TIFF 2015: The Ardennes

By @cj_prin
TIFF 2015: The Ardennes

Brotherly bonds get quite the test in The Ardennes, a surprisingly tense and entertaining spin on a familiar tale from first-time director Robin Pront. Opening with a robbery gone wrong, Dave (Jeroen Perceval, who also co-wrote the film with Pront) leaves his brother Kenneth (Kevin Janssens) behind, taking off with Kenneth’s girlfriend Sylvie (Veerle Baetens). Kenneth refuses to rat on his brother and girlfriend, so he gets the maximum punishment. Cut to four years later, and Dave picks up Kenneth from prison after he serves his term. Kenneth is excited to get back into the swing of things, but Dave has been withholding two bombshells from him: Dave and Sylvie became a couple while Kenneth was in prison, and now they’re expecting a child. And since Kenneth is a huge mass of masculine fury with a short fuse, they’re concerned about how he’ll take the news.

The question of whether or not Kenneth will find out about his brother and Sylvie is the sort of old, clichéd material that feels worn out by now, and when Pront & Perceval’s script leans on this The Ardennes can start feeling awfully generic. But the screenplay makes up for its narrative shortcomings by having a strong and rich thematic core, with Dave and Sylvie trying to climb their way out from below the poverty line to live a standard life (“I just want to be dull,” Sylvie says at one point). Kenneth’s release from prison puts a wrench into their plans, and his menacing presence in their lives serves as a reminder of their selfish decision four years earlier, threatening to drag them back down to the place they’ve tried so hard to escape from.

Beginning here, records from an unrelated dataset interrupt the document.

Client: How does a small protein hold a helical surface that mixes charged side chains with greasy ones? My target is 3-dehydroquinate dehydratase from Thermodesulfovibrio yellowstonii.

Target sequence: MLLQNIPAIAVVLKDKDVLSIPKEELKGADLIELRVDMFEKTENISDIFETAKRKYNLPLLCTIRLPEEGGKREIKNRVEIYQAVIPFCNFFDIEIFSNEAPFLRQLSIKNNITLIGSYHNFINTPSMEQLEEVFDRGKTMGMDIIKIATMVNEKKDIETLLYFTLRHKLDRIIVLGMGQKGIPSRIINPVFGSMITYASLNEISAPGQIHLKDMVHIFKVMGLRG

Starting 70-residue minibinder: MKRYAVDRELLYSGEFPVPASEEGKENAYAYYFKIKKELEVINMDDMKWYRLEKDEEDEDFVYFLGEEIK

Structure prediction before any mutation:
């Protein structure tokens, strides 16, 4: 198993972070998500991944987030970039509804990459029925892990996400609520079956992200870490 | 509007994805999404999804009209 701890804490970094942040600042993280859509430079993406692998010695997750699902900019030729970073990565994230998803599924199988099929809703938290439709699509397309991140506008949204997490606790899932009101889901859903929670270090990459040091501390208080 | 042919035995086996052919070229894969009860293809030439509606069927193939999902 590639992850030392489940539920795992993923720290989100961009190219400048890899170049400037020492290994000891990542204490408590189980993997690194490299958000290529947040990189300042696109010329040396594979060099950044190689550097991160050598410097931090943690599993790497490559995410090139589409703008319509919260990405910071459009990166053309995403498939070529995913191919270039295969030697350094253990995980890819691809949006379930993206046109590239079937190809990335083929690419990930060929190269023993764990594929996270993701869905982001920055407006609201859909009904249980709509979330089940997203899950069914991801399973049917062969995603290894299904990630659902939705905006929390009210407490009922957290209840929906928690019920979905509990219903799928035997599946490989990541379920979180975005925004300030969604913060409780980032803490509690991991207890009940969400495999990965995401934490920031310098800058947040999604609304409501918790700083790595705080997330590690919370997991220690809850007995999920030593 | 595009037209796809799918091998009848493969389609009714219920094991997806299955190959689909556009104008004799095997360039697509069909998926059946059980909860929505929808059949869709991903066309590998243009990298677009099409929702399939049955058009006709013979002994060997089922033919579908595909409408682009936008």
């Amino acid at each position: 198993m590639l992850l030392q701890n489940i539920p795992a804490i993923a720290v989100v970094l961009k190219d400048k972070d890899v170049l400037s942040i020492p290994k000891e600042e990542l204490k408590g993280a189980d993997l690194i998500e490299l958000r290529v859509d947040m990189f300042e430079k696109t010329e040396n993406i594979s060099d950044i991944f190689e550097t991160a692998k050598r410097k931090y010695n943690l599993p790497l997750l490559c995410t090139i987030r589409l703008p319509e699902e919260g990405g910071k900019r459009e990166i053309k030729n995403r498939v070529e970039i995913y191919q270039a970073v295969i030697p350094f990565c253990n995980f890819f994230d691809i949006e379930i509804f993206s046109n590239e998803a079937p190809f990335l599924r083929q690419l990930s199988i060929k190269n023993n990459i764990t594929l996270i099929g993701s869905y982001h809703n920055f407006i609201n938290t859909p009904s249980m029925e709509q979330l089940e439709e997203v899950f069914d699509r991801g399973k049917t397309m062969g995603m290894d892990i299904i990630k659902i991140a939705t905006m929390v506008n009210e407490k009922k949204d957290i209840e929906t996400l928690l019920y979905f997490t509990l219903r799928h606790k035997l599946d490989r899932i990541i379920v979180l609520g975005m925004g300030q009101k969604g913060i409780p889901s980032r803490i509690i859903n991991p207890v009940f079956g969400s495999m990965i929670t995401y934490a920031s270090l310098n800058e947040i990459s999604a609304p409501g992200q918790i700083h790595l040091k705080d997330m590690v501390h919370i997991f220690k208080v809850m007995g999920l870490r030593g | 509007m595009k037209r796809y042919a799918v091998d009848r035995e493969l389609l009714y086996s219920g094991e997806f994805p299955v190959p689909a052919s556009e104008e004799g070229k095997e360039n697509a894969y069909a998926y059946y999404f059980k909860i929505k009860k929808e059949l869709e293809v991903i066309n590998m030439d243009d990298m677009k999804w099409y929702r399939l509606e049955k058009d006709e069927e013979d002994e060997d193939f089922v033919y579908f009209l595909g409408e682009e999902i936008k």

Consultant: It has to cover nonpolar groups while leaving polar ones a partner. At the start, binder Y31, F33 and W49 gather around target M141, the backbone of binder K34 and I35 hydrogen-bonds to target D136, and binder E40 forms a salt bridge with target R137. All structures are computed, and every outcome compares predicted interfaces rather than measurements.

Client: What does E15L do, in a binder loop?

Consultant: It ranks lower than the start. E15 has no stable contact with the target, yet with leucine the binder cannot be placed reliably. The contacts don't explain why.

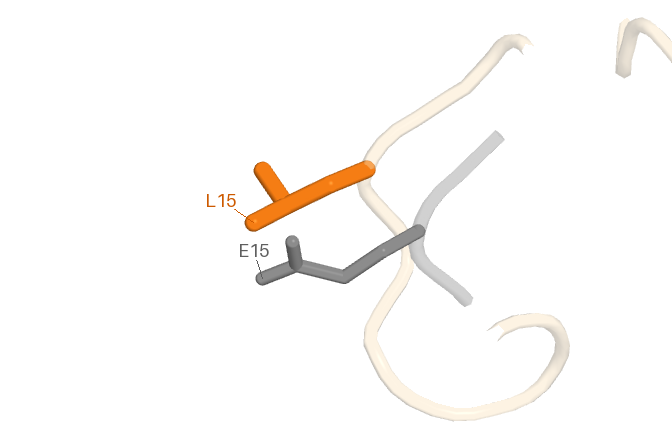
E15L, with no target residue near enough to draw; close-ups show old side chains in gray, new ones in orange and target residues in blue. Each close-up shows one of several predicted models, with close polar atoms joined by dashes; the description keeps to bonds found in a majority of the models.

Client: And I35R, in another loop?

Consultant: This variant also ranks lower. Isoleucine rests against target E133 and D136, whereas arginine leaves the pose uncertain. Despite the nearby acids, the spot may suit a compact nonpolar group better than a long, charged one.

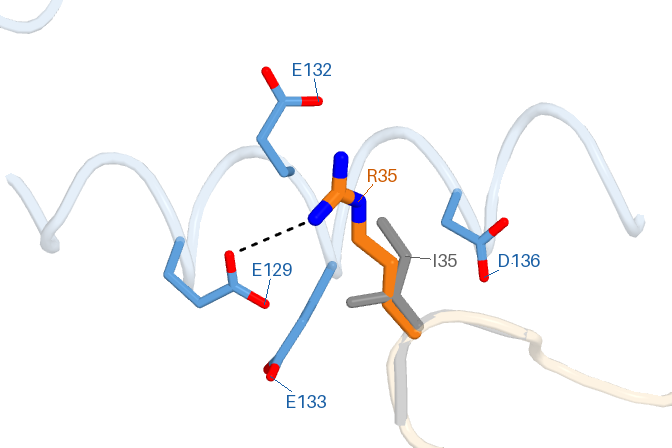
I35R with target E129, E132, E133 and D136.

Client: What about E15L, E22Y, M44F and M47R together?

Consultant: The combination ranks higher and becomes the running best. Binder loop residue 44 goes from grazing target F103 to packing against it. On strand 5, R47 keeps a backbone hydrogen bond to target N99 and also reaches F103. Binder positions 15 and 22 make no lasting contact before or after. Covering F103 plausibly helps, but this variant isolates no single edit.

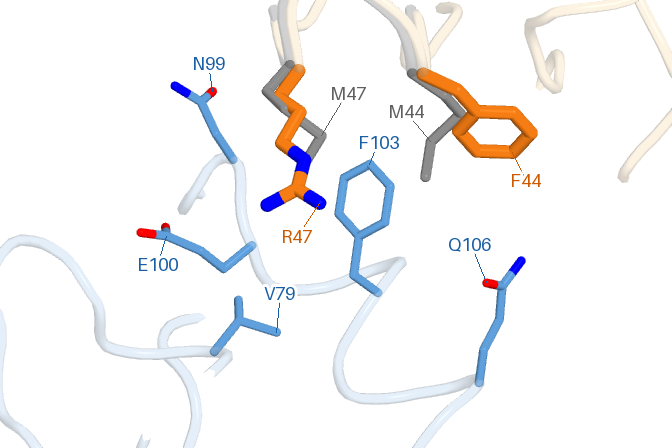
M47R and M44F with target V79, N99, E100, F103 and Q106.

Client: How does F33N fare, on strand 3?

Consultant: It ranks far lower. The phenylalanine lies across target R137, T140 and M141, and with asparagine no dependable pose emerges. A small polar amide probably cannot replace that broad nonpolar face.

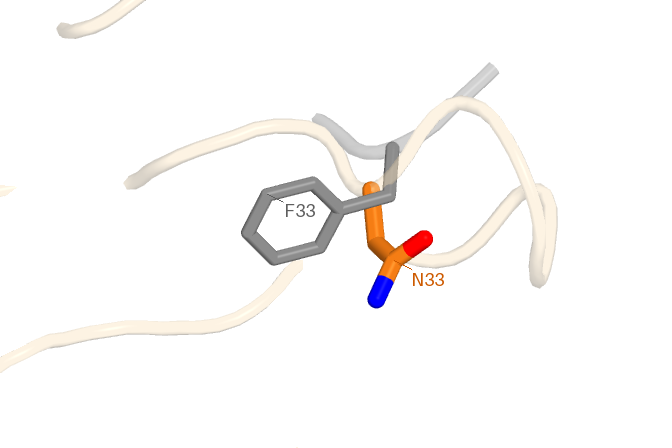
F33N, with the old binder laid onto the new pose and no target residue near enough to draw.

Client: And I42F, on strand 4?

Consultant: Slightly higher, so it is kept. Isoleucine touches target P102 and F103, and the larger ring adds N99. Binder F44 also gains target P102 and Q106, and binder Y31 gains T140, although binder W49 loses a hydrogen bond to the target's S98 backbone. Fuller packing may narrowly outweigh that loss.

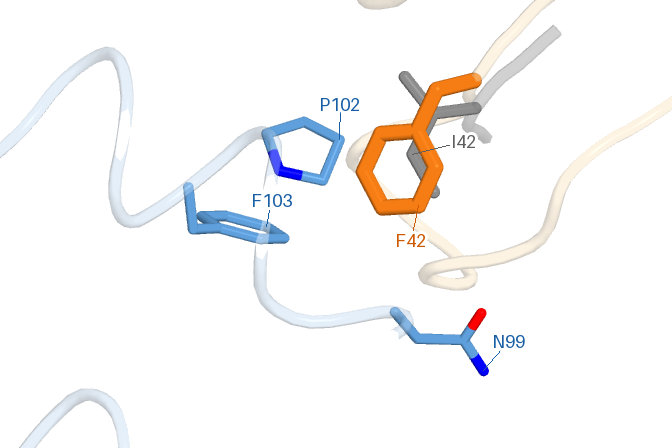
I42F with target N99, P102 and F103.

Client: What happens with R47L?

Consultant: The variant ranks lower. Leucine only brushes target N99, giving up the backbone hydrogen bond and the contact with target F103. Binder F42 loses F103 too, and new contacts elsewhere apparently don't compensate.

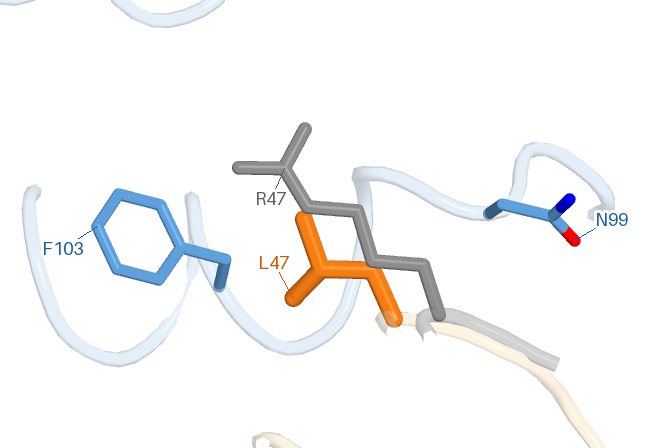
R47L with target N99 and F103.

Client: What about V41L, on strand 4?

Pront and director of photography Robrecht Heyvaert give the film a slick, grimy look that heightens the dramatic stakes, highlighting the poor living conditions and little opportunities for escape. Perceval and Janssens work great together as the two battling brothers, but Baetens—who people might recognize from her excellent turn in The Broken Circle Breakdown—is fantastic as Sylvie. An unexpected turn in the film’s final act that moves things to rural Belgium brings a touch of the eccentric and surreal that might prove divisive, but it all leads to a highly intense and brutal climax that’ll make sure people won’t forget about The Ardennes after they see it. The finale’s nihilism might turn some viewers off, but it sure as hell leaves a mark, and that counts for something.